= THE TASK =
Where an entry contains a picture, omit the picture and repeat the rest exactly.

= DATA RECORDS =
────

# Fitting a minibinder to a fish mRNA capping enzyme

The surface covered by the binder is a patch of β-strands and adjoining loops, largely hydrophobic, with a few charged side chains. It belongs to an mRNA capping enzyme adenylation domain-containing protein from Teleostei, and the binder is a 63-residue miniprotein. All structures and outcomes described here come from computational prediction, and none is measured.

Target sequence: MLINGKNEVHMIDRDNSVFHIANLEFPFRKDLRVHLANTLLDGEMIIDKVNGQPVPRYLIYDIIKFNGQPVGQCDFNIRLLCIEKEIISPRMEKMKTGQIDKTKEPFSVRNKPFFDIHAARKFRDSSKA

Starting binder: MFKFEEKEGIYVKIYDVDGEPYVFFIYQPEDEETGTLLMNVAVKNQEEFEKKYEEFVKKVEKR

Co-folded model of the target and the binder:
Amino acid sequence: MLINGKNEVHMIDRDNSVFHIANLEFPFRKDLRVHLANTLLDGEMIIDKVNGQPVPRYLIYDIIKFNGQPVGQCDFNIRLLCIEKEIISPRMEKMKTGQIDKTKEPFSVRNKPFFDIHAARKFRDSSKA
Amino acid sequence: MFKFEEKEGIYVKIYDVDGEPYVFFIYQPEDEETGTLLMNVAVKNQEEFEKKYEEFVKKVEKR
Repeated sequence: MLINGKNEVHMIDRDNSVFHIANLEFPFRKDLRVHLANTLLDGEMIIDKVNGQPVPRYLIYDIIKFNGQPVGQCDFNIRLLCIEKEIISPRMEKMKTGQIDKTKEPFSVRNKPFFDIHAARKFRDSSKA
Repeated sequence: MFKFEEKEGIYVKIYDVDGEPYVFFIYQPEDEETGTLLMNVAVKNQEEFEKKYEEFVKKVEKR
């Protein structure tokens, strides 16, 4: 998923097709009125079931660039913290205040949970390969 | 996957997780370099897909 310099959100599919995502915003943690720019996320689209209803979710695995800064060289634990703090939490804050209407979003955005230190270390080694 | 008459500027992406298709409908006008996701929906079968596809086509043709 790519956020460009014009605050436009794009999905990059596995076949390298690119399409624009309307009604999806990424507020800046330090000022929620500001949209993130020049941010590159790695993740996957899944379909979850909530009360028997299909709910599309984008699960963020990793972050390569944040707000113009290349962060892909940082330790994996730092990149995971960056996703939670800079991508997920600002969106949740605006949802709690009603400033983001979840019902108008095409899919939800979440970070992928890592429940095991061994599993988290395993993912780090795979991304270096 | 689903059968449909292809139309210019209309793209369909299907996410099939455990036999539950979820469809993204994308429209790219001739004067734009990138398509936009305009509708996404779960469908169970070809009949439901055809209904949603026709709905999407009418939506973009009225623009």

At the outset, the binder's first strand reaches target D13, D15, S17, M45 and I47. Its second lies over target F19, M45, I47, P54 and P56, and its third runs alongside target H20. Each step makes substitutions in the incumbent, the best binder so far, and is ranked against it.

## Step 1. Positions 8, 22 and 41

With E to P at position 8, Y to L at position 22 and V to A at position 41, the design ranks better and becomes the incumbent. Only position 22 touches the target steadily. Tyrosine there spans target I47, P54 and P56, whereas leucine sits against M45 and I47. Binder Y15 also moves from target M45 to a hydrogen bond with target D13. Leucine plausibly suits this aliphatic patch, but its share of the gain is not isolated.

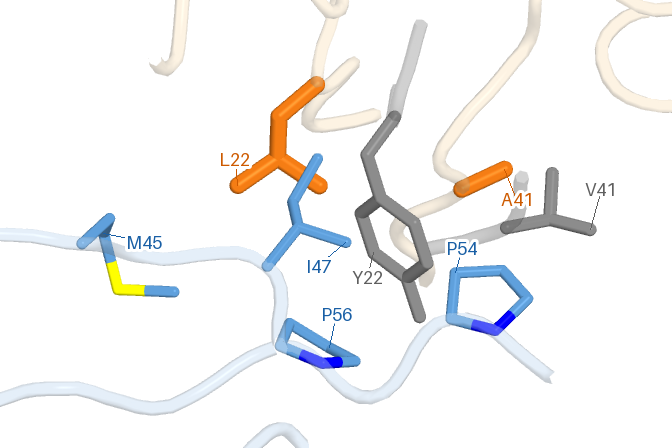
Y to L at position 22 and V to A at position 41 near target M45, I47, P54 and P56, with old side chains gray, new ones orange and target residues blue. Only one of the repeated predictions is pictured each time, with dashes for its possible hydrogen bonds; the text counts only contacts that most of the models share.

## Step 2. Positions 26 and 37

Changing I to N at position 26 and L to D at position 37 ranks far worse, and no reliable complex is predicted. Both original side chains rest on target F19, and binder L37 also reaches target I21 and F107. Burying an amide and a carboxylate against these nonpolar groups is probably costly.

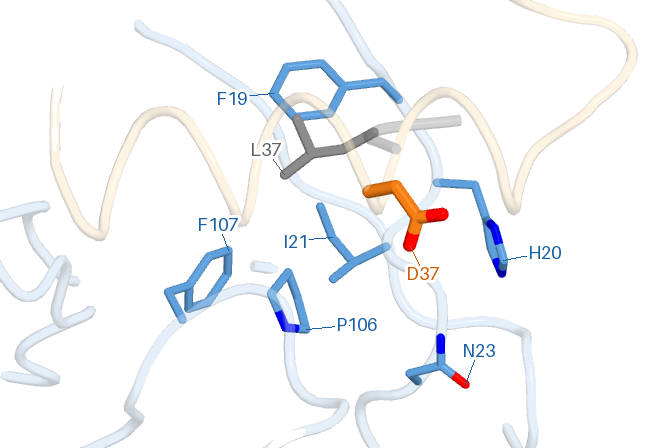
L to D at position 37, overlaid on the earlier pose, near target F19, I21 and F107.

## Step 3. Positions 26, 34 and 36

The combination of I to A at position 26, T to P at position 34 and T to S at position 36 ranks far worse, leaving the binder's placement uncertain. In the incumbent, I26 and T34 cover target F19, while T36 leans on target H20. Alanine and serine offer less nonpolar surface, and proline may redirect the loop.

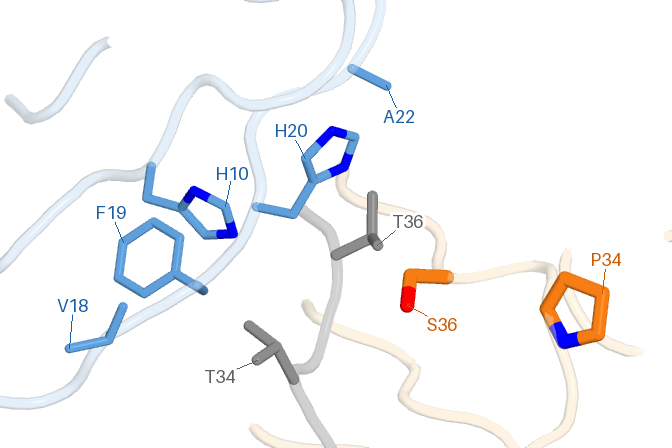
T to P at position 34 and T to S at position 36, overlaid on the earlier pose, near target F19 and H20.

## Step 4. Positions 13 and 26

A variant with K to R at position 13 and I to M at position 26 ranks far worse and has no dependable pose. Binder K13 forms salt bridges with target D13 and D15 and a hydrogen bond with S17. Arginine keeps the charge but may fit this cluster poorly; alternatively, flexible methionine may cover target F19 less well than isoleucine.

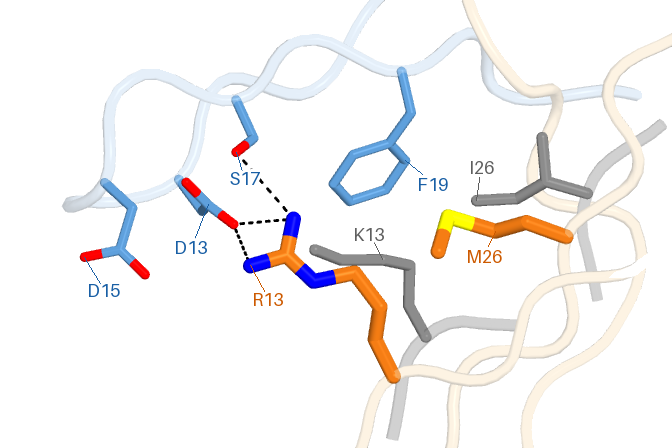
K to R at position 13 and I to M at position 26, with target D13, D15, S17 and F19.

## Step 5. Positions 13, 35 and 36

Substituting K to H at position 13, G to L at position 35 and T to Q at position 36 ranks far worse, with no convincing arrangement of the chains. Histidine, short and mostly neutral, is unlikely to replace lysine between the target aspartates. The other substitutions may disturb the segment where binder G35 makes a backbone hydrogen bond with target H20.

────

= RESULT =
# Fitting a minibinder to a fish mRNA capping enzyme

The surface covered by the binder is a patch of β-strands and adjoining loops, largely hydrophobic, with a few charged side chains. It belongs to an mRNA capping enzyme adenylation domain-containing protein from Teleostei, and the binder is a 63-residue miniprotein. All structures and outcomes described here come from computational prediction, and none is measured.

Target sequence: MLINGKNEVHMIDRDNSVFHIANLEFPFRKDLRVHLANTLLDGEMIIDKVNGQPVPRYLIYDIIKFNGQPVGQCDFNIRLLCIEKEIISPRMEKMKTGQIDKTKEPFSVRNKPFFDIHAARKFRDSSKA

Starting binder: MFKFEEKEGIYVKIYDVDGEPYVFFIYQPEDEETGTLLMNVAVKNQEEFEKKYEEFVKKVEKR

Co-folded model of the target and the binder:
Amino acid sequence: MLINGKNEVHMIDRDNSVFHIANLEFPFRKDLRVHLANTLLDGEMIIDKVNGQPVPRYLIYDIIKFNGQPVGQCDFNIRLLCIEKEIISPRMEKMKTGQIDKTKEPFSVRNKPFFDIHAARKFRDSSKA
Amino acid sequence: MFKFEEKEGIYVKIYDVDGEPYVFFIYQPEDEETGTLLMNVAVKNQEEFEKKYEEFVKKVEKR
Repeated sequence: MLINGKNEVHMIDRDNSVFHIANLEFPFRKDLRVHLANTLLDGEMIIDKVNGQPVPRYLIYDIIKFNGQPVGQCDFNIRLLCIEKEIISPRMEKMKTGQIDKTKEPFSVRNKPFFDIHAARKFRDSSKA
Repeated sequence: MFKFEEKEGIYVKIYDVDGEPYVFFIYQPEDEETGTLLMNVAVKNQEEFEKKYEEFVKKVEKR
């Protein structure tokens, strides 16, 4: 998923097709009125079931660039913290205040949970390969 | 996957997780370099897909 310099959100599919995502915003943690720019996320689209209803979710695995800064060289634990703090939490804050209407979003955005230190270390080694 | 008459500027992406298709409908006008996701929906079968596809086509043709 790519956020460009014009605050436009794009999905990059596995076949390298690119399409624009309307009604999806990424507020800046330090000022929620500001949209993130020049941010590159790695993740996957899944379909979850909530009360028997299909709910599309984008699960963020990793972050390569944040707000113009290349962060892909940082330790994996730092990149995971960056996703939670800079991508997920600002969106949740605006949802709690009603400033983001979840019902108008095409899919939800979440970070992928890592429940095991061994599993988290395993993912780090795979991304270096 | 689903059968449909292809139309210019209309793209369909299907996410099939455990036999539950979820469809993204994308429209790219001739004067734009990138398509936009305009509708996404779960469908169970070809009949439901055809209904949603026709709905999407009418939506973009009225623009």

At the outset, the binder's first strand reaches target D13, D15, S17, M45 and I47. Its second lies over target F19, M45, I47, P54 and P56, and its third runs alongside target H20. Each step makes substitutions in the incumbent, the best binder so far, and is ranked against it.

## Step 1. Positions 8, 22 and 41

With E to P at position 8, Y to L at position 22 and V to A at position 41, the design ranks better and becomes the incumbent. Only position 22 touches the target steadily. Tyrosine there spans target I47, P54 and P56, whereas leucine sits against M45 and I47. Binder Y15 also moves from target M45 to a hydrogen bond with target D13. Leucine plausibly suits this aliphatic patch, but its share of the gain is not isolated.

Y to L at position 22 and V to A at position 41 near target M45, I47, P54 and P56, with old side chains gray, new ones orange and target residues blue. Only one of the repeated predictions is pictured each time, with dashes for its possible hydrogen bonds; the text counts only contacts that most of the models share.

## Step 2. Positions 26 and 37

Changing I to N at position 26 and L to D at position 37 ranks far worse, and no reliable complex is predicted. Both original side chains rest on target F19, and binder L37 also reaches target I21 and F107. Burying an amide and a carboxylate against these nonpolar groups is probably costly.

L to D at position 37, overlaid on the earlier pose, near target F19, I21 and F107.

## Step 3. Positions 26, 34 and 36

The combination of I to A at position 26, T to P at position 34 and T to S at position 36 ranks far worse, leaving the binder's placement uncertain. In the incumbent, I26 and T34 cover target F19, while T36 leans on target H20. Alanine and serine offer less nonpolar surface, and proline may redirect the loop.

T to P at position 34 and T to S at position 36, overlaid on the earlier pose, near target F19 and H20.

## Step 4. Positions 13 and 26

A variant with K to R at position 13 and I to M at position 26 ranks far worse and has no dependable pose. Binder K13 forms salt bridges with target D13 and D15 and a hydrogen bond with S17. Arginine keeps the charge but may fit this cluster poorly; alternatively, flexible methionine may cover target F19 less well than isoleucine.

K to R at position 13 and I to M at position 26, with target D13, D15, S17 and F19.

## Step 5. Positions 13, 35 and 36

Substituting K to H at position 13, G to L at position 35 and T to Q at position 36 ranks far worse, with no convincing arrangement of the chains. Histidine, short and mostly neutral, is unlikely to replace lysine between the target aspartates. The other substitutions may disturb the segment where binder G35 makes a backbone hydrogen bond with target H20.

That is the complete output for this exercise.